The Access and Choice programme has a particular focus on people with mild-to-moderate mental health and addiction needs. It aims to improve access to primary mental health, wellbeing, and addiction services, including in Kaupapa Māori, Pacific, youth, general practice, and community settings.

The report has found that the programme has put much-needed investment into primary and community care in line with many of the recommendations in He Ara Oranga: Report of the Government Inquiry into Mental Health and Addiction(external link), enabling important services to be provided.

The overall programme is on schedule, with the rollout of integrated primary mental health and addiction services proceeding as planned. However, the Commission would like to see the rollout of services for Māori, Pacific peoples, and youth accelerated. It also wants Youth services prioritised and delivered in ways and settings that are acceptable and accessible to young people.

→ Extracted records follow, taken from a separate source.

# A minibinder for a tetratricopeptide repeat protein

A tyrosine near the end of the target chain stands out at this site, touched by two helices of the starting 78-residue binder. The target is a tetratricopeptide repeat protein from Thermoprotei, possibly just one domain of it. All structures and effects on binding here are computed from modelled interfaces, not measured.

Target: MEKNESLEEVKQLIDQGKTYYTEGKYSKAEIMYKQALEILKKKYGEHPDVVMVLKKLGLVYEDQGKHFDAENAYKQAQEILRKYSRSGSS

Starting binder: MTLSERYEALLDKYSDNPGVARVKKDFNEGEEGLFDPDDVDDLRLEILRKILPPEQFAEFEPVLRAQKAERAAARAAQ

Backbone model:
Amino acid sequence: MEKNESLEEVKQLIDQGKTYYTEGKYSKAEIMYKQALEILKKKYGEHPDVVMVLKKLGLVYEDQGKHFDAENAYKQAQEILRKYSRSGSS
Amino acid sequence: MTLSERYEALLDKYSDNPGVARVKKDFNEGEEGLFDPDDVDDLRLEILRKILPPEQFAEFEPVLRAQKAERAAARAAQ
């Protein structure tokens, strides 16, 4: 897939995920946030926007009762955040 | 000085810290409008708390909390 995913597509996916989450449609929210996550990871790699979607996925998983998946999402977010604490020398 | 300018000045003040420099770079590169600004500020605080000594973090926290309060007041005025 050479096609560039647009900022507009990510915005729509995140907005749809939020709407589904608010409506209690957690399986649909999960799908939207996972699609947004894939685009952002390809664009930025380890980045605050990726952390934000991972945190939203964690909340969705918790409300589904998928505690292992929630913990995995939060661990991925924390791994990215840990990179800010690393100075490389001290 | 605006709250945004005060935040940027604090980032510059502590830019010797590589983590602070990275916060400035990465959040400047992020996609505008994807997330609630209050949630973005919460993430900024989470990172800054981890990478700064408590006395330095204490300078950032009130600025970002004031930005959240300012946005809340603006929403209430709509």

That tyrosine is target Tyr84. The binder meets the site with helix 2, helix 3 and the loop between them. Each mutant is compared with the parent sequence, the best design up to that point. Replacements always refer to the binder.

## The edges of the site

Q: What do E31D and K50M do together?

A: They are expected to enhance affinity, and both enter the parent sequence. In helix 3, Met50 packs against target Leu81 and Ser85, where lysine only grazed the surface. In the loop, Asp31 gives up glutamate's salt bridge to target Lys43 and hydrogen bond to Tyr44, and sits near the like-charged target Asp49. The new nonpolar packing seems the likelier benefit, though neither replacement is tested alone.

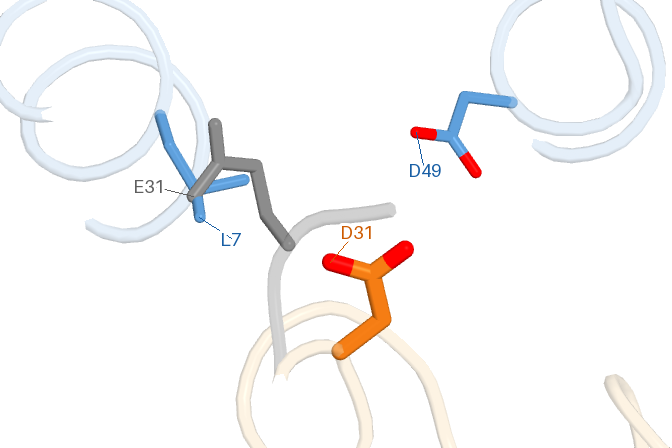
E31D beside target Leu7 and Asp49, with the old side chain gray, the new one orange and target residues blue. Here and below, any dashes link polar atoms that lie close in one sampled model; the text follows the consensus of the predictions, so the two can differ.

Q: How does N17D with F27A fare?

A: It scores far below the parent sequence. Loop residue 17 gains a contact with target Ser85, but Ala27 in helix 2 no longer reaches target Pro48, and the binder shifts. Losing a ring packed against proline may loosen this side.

Our key findings show that as of 30 June 2021, there are:

  • Integrated Primary Mental Health and Addiction services available in 237 general practices, across 16 district health boards (DHBs)
  • 12 Kaupapa Māori services across 11 DHBs
  • Nine Pacific services across seven DHBs
  • 18 Youth services across 15 DHBs, including the expansion of Youthline nationally.

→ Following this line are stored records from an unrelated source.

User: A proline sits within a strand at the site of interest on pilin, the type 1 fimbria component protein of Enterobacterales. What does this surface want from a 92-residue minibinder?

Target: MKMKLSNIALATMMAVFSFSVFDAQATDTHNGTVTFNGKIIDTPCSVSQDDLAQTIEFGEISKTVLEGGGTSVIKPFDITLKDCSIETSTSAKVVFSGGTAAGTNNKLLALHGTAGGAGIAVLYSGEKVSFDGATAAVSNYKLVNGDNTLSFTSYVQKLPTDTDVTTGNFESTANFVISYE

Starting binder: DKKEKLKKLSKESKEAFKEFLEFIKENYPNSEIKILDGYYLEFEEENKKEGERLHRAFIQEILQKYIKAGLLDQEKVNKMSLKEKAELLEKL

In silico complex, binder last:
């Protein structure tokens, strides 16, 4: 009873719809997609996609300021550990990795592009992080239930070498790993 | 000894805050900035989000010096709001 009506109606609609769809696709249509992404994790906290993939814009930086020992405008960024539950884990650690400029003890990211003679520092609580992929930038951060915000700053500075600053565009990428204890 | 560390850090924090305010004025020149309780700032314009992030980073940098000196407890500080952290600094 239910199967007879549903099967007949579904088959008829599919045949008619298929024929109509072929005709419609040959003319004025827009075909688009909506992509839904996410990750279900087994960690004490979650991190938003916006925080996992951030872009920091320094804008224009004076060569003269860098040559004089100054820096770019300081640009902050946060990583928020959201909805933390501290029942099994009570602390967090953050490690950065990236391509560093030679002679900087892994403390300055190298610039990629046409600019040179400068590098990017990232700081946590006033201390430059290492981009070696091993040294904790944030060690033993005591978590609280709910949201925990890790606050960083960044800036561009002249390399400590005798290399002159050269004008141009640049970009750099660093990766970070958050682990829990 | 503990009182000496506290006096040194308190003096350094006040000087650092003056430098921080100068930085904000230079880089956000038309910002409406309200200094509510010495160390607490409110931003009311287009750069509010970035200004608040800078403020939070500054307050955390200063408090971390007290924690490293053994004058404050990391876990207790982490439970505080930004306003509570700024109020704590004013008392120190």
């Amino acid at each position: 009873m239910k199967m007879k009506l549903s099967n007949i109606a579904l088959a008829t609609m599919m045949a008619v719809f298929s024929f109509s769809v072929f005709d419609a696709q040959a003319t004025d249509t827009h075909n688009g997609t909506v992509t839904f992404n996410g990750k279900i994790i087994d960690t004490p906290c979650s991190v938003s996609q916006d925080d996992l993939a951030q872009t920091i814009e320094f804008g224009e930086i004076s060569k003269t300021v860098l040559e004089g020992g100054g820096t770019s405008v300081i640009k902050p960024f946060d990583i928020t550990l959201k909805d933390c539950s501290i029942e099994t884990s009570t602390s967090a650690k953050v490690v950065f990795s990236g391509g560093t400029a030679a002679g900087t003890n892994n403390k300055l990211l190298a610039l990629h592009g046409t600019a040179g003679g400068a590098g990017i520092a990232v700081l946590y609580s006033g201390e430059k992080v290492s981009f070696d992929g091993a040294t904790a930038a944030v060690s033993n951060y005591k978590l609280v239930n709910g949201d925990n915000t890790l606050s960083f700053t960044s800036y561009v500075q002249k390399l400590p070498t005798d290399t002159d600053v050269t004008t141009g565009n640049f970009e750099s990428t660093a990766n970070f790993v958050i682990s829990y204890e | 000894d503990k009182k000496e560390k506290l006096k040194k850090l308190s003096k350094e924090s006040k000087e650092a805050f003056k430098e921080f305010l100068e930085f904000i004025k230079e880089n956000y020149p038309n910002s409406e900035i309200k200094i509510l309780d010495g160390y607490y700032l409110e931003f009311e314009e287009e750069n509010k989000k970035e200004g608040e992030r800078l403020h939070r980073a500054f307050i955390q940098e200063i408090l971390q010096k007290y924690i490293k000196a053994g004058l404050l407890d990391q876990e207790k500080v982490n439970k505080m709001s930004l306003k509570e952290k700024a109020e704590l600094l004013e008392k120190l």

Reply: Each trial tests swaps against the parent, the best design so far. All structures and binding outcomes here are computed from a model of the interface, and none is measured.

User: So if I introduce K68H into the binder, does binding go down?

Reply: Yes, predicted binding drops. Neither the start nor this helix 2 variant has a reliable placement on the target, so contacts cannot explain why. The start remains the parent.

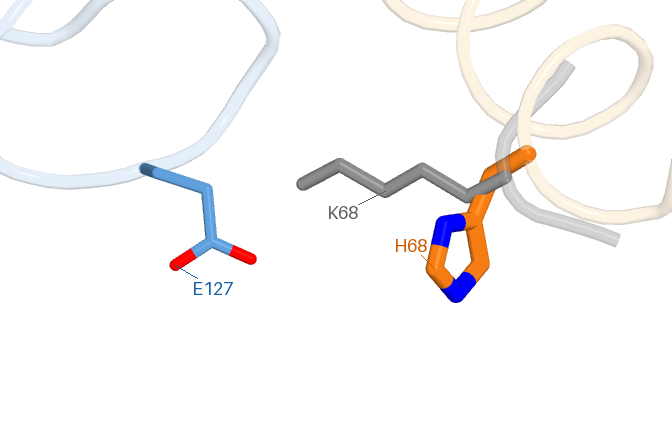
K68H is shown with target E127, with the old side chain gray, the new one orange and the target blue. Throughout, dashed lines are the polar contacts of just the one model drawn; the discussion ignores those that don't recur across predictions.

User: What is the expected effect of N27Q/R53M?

For the news story that accompanies this report, click here.


We would like to thank our external peer reviewers for their guidance and advice, and the time they gave to strengthen our report.

We gratefully acknowledge the efforts of our peer reviewers:

  • Dr Julie Wharewera-Mika
  • Dr Sarah Appleton-Dyer

We are also extremely thankful to the people with lived experience of mental distress or addiction (or both), and service providers who have shared their perspectives and experiences of the Access and Choice programme.